Леа воодушевленно кивнула. Когда она поняла, что Каррьер все еще ждет ее ответа, она срывающимся голосом торопливо крикнула в трубку:
— Непременно!
Остаток дня она провела в упоительной трясине, в которую толкнул ее вчера вечером Адам.
Леа сосредоточилась на зрелище открывающегося и закрывающегося рта профессора Каррьера. Так чертовски тяжело разбирать даже отдельные слова! Она не потеряла нить разговора, нет, но вступление уже пропустила. Леа сидела оглушенная, с разочарованием на лице, при этом она делала вид хотя бы минимальной заинтересованности.
К счастью, в понимании профессора Каррьера милая болтовня подразумевала монолог в его исполнении. Визави с тускло — как для «Декаданса» — одетой студенткой. Хотя Леа в приступе безумия очень долго комбинировала те немногие вещи, которые взяла с собой на семестр за границей, пока не организовала что-то мало-мальски приличное. Что ж, облегающий вязаный свитерок с воротником-стойкой в сочетании с джинсами хорошо бы смотрелся в студенческой забегаловке.

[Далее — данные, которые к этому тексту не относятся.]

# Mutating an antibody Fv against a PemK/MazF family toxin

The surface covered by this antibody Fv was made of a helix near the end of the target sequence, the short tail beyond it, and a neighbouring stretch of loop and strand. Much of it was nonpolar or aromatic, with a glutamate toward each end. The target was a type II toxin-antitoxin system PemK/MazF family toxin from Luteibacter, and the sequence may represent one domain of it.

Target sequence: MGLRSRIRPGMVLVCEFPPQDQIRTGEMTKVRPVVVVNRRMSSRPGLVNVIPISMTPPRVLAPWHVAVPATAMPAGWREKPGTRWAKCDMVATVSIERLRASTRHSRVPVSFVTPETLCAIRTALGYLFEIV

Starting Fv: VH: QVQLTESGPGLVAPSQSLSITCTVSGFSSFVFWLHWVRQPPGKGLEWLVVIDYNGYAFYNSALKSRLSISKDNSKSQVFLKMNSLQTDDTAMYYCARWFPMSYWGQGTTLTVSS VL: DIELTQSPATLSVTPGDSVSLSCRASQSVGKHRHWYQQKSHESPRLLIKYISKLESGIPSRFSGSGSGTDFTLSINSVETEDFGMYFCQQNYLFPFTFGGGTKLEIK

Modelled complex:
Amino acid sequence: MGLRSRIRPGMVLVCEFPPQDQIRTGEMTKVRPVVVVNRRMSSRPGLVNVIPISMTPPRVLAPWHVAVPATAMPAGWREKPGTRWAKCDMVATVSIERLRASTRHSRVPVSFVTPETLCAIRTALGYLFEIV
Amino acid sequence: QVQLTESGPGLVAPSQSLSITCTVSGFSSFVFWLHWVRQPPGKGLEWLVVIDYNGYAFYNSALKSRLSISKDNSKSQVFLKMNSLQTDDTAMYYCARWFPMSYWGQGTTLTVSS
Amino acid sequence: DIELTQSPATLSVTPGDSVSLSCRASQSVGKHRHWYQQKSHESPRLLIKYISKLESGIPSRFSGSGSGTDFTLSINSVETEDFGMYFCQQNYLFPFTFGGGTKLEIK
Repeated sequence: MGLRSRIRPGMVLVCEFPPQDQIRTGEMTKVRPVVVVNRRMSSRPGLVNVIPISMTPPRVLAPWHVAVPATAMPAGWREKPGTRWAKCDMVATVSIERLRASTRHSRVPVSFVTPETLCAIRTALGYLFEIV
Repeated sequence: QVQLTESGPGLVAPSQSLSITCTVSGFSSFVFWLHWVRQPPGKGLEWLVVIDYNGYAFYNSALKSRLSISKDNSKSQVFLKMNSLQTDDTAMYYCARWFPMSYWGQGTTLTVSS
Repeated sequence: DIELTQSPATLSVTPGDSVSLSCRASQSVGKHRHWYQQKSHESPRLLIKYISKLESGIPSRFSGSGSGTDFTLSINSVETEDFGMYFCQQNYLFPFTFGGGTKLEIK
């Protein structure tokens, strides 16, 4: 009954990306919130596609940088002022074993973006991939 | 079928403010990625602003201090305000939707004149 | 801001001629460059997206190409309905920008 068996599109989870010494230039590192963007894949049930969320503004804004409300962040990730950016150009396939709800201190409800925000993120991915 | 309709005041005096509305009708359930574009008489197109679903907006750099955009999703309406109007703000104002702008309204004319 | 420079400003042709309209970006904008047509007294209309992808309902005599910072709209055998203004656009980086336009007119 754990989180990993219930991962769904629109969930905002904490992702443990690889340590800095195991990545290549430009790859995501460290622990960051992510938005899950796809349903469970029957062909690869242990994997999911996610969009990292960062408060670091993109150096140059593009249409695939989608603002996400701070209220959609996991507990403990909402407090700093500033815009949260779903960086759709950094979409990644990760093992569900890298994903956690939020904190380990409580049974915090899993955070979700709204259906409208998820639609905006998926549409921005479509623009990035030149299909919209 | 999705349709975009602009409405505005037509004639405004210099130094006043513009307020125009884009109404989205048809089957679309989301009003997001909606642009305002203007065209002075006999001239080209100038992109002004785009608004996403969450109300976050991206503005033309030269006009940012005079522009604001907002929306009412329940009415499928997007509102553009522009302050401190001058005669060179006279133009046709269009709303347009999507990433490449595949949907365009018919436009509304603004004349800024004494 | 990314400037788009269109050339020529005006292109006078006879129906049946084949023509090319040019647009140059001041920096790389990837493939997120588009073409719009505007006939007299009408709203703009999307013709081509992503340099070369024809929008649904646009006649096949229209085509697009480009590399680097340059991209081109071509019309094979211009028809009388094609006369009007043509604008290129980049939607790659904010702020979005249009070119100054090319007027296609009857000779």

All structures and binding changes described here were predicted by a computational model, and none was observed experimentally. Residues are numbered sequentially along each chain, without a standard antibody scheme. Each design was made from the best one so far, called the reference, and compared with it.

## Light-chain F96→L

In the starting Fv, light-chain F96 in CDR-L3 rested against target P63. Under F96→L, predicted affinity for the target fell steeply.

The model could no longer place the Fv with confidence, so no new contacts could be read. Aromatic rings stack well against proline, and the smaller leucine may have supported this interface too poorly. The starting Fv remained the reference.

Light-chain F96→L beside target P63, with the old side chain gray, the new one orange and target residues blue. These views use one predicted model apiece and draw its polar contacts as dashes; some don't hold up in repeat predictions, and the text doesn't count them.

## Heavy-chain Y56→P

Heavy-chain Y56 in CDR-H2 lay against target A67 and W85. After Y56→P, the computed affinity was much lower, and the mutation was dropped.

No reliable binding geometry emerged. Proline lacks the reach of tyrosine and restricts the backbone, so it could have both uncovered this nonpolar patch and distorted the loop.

Леа вновь проглотила отчаяние. Хотя смущала ее не двусмысленность ситуации: она сидит одна с профессором в одном из лучших ресторанов города. Когда ее провели к элегантно накрытому столу, стоявшему в сторонке, откуда открывался вид на лабиринт улиц, она разочарованно заметила, что сервирован он только на двоих.
Разочарование было настолько велико, что охотнее всего Леа ушла бы, чтобы дома вдоволь нарыдаться в подушку. Так с детства она справлялась со всеми случавшимися в ее жизни неудачами. Но затем она храбро сглотнула и смирилась с тем, что участия в ужине Адам принимать не будет.
Едва официант привычным жестом придвинул Леа стул, как появился профессор Каррьер, потрепал ее по плечу и, еще только присаживаясь на стул, принялся читать доклад. Прервался он только затем, чтобы сделать заказ и широким жестом предоставил Леа возможность выбирать самой, о чем они оба уже сильно жалели.